Lines from the line with "Interviewer: M52N and" to the line with "Designer: Predicted affinity falls" in the entries below, and only those, must be output exactly, with both ends included.

*** Opening of Data for review ***

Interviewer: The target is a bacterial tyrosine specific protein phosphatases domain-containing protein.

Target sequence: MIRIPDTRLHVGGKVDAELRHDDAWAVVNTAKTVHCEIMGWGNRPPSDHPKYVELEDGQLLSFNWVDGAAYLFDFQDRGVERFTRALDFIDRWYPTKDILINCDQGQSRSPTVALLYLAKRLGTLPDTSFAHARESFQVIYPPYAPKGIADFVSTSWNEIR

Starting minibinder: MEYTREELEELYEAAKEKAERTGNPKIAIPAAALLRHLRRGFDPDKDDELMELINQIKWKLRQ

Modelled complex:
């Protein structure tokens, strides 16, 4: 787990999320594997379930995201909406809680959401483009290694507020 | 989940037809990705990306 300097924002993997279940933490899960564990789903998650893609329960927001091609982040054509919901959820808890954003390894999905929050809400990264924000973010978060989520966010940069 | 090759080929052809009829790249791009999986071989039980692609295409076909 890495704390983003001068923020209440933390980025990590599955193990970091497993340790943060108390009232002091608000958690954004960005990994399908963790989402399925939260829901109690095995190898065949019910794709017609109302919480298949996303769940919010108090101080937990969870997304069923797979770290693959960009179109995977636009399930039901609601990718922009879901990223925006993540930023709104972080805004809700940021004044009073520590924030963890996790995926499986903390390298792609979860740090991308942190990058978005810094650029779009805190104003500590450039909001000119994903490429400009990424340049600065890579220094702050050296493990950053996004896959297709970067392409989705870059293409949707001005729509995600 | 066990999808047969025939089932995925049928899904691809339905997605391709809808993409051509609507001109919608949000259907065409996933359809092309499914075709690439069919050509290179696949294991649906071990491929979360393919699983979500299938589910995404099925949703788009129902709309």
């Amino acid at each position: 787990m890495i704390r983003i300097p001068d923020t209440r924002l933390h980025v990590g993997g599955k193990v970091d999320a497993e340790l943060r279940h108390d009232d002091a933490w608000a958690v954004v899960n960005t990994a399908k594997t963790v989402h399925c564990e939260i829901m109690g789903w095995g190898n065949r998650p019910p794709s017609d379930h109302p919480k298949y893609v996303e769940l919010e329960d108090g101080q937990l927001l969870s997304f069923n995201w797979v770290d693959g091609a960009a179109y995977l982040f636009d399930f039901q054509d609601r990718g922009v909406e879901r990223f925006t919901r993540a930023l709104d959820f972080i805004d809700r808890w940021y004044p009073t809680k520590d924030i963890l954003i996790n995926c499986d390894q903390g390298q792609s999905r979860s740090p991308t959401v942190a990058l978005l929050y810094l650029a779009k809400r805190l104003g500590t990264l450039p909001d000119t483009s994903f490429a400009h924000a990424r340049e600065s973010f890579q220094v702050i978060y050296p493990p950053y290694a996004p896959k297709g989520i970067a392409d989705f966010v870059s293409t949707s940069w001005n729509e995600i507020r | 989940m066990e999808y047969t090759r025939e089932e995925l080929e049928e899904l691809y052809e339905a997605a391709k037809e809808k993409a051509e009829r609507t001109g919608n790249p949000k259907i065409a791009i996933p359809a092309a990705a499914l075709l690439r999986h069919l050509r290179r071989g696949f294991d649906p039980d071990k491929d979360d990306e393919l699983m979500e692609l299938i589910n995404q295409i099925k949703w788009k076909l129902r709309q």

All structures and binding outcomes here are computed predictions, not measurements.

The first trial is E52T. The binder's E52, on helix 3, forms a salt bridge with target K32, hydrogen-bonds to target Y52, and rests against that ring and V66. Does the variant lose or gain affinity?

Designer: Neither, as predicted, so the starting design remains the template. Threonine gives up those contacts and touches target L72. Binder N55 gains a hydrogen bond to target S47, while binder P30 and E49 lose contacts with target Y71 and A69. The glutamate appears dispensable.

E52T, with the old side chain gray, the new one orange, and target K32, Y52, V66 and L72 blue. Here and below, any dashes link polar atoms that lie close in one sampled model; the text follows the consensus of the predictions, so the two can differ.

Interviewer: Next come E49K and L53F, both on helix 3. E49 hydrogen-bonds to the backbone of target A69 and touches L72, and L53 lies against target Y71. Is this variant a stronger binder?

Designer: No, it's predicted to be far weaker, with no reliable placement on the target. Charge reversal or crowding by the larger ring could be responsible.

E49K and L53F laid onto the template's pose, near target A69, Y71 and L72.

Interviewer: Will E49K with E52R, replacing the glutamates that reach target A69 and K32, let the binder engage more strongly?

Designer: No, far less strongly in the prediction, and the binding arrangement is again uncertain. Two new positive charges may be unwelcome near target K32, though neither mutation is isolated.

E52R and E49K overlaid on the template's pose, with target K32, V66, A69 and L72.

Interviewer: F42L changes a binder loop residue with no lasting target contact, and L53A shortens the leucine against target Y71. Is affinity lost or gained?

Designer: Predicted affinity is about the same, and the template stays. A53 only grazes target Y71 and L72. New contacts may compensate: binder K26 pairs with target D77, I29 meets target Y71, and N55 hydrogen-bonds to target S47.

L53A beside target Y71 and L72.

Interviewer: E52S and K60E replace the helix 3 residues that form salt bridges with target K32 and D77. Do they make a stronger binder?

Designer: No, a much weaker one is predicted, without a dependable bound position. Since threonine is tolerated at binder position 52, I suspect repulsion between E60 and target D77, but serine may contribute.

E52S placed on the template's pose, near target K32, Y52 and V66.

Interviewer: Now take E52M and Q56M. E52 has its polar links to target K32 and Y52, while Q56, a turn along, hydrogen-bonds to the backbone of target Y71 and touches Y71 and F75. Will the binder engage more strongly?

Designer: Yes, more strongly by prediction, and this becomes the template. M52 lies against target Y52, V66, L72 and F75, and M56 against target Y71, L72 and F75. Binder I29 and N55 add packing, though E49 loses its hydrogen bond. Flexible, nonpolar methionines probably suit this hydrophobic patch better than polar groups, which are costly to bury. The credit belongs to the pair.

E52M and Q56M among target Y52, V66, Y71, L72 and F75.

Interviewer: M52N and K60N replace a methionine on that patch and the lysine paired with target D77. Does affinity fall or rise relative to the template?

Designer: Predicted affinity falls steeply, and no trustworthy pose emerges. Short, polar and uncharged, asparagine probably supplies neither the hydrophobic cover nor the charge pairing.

*** Close of Data for review ***
*** Opening of Data for review ***

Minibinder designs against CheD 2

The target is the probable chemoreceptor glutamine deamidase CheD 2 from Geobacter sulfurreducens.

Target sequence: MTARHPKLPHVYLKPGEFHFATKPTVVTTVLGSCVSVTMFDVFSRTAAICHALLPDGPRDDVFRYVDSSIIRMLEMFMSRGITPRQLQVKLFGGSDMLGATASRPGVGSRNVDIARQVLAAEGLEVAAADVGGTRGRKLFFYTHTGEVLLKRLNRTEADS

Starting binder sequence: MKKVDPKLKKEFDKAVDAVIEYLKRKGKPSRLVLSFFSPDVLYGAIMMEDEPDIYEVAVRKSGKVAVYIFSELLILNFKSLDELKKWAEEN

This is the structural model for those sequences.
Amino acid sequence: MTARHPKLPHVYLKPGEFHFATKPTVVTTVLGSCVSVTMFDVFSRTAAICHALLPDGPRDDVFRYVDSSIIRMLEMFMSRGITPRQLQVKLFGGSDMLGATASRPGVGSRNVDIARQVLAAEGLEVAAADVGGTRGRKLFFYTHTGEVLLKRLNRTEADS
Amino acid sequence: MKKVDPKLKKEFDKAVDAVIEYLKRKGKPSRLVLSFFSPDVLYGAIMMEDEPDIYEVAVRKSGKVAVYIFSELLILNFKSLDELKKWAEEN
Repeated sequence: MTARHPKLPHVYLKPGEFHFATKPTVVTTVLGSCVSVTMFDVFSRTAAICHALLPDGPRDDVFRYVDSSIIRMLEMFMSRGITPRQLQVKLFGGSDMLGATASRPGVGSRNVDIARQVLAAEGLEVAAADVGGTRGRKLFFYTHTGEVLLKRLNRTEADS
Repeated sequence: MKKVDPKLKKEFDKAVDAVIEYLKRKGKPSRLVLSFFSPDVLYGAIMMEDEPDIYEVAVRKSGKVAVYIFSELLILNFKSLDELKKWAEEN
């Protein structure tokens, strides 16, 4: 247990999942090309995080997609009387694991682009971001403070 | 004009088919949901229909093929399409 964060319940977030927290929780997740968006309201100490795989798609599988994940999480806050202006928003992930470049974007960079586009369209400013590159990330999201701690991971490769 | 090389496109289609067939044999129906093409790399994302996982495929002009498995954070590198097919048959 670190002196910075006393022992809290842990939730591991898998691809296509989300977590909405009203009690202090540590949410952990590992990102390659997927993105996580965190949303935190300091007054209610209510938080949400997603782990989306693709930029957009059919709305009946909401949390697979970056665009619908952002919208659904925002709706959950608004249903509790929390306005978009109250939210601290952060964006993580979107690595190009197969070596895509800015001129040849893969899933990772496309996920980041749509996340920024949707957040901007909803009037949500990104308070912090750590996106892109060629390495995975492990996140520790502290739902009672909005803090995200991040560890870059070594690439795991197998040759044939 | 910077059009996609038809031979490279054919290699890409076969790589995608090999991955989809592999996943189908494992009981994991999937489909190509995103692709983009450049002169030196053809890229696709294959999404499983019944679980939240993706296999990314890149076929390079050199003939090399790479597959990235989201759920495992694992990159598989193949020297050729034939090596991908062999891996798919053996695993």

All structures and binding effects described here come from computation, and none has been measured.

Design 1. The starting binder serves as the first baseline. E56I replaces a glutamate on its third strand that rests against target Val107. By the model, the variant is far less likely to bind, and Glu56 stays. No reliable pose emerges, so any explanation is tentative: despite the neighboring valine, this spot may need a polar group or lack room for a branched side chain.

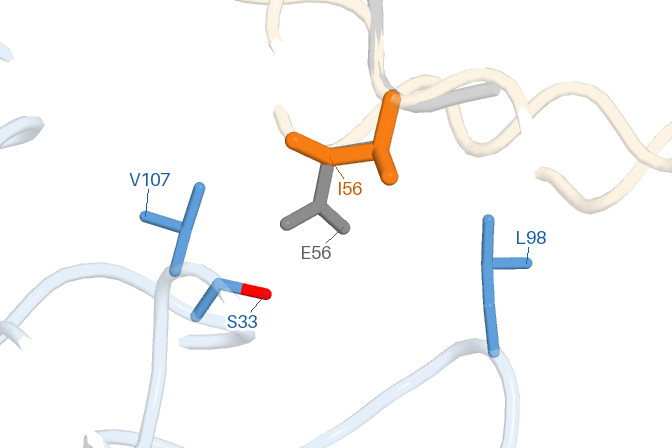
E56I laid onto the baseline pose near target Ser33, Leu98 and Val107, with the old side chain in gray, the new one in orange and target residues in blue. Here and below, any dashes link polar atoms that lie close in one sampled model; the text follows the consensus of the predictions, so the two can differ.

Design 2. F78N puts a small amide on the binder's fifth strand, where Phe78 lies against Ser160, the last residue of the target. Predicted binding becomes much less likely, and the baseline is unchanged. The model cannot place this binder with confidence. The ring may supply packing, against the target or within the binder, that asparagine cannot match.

*** Close of Data for review ***
*** Opening of Data for review ***

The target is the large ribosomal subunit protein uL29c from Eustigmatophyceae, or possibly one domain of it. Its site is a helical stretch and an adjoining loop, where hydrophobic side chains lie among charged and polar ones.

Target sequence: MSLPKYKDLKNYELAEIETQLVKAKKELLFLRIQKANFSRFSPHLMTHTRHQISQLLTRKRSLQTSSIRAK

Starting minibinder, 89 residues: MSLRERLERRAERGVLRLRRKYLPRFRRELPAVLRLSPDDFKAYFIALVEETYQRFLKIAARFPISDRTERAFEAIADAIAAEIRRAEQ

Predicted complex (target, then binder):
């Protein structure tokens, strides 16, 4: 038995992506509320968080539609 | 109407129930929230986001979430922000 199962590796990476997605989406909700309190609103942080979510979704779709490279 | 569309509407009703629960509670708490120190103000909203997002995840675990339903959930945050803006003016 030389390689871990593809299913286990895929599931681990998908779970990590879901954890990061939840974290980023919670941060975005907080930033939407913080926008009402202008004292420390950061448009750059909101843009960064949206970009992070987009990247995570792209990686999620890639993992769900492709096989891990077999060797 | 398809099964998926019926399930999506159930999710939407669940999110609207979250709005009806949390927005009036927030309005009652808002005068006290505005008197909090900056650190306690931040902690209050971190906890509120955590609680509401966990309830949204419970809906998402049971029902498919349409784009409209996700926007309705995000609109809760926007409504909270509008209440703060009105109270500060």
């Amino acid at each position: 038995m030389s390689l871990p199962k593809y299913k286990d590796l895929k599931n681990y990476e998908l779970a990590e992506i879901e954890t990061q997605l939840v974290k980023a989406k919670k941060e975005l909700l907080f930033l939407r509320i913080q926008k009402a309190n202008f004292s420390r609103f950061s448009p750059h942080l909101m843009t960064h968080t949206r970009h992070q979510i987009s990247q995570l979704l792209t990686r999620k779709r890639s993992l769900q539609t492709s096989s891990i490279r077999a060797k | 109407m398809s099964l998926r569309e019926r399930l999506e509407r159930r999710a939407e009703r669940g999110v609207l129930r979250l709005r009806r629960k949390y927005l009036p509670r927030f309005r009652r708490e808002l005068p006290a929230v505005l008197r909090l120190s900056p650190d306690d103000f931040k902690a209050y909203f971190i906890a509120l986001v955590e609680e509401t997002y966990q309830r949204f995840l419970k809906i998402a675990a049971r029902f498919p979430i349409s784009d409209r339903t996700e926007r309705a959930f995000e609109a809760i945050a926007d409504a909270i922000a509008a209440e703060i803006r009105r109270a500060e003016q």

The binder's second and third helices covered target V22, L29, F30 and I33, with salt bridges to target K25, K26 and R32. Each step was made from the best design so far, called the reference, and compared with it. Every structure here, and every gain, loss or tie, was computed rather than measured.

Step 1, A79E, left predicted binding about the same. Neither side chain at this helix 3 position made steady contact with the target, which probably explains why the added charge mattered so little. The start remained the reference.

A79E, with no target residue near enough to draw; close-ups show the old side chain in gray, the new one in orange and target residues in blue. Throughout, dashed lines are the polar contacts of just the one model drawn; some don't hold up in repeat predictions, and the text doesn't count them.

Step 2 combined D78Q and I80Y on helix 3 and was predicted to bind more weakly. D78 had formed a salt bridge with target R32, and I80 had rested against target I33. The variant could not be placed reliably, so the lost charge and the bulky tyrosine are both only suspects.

*** Close of Data for review ***

# [Exercise response]
Interviewer: M52N and K60N replace a methionine on that patch and the lysine paired with target D77. Does affinity fall or rise relative to the template?

Designer: Predicted affinity falls steeply, and no trustworthy pose emerges. Short, polar and uncharged, asparagine probably supplies neither the hydrophobic cover nor the charge pairing.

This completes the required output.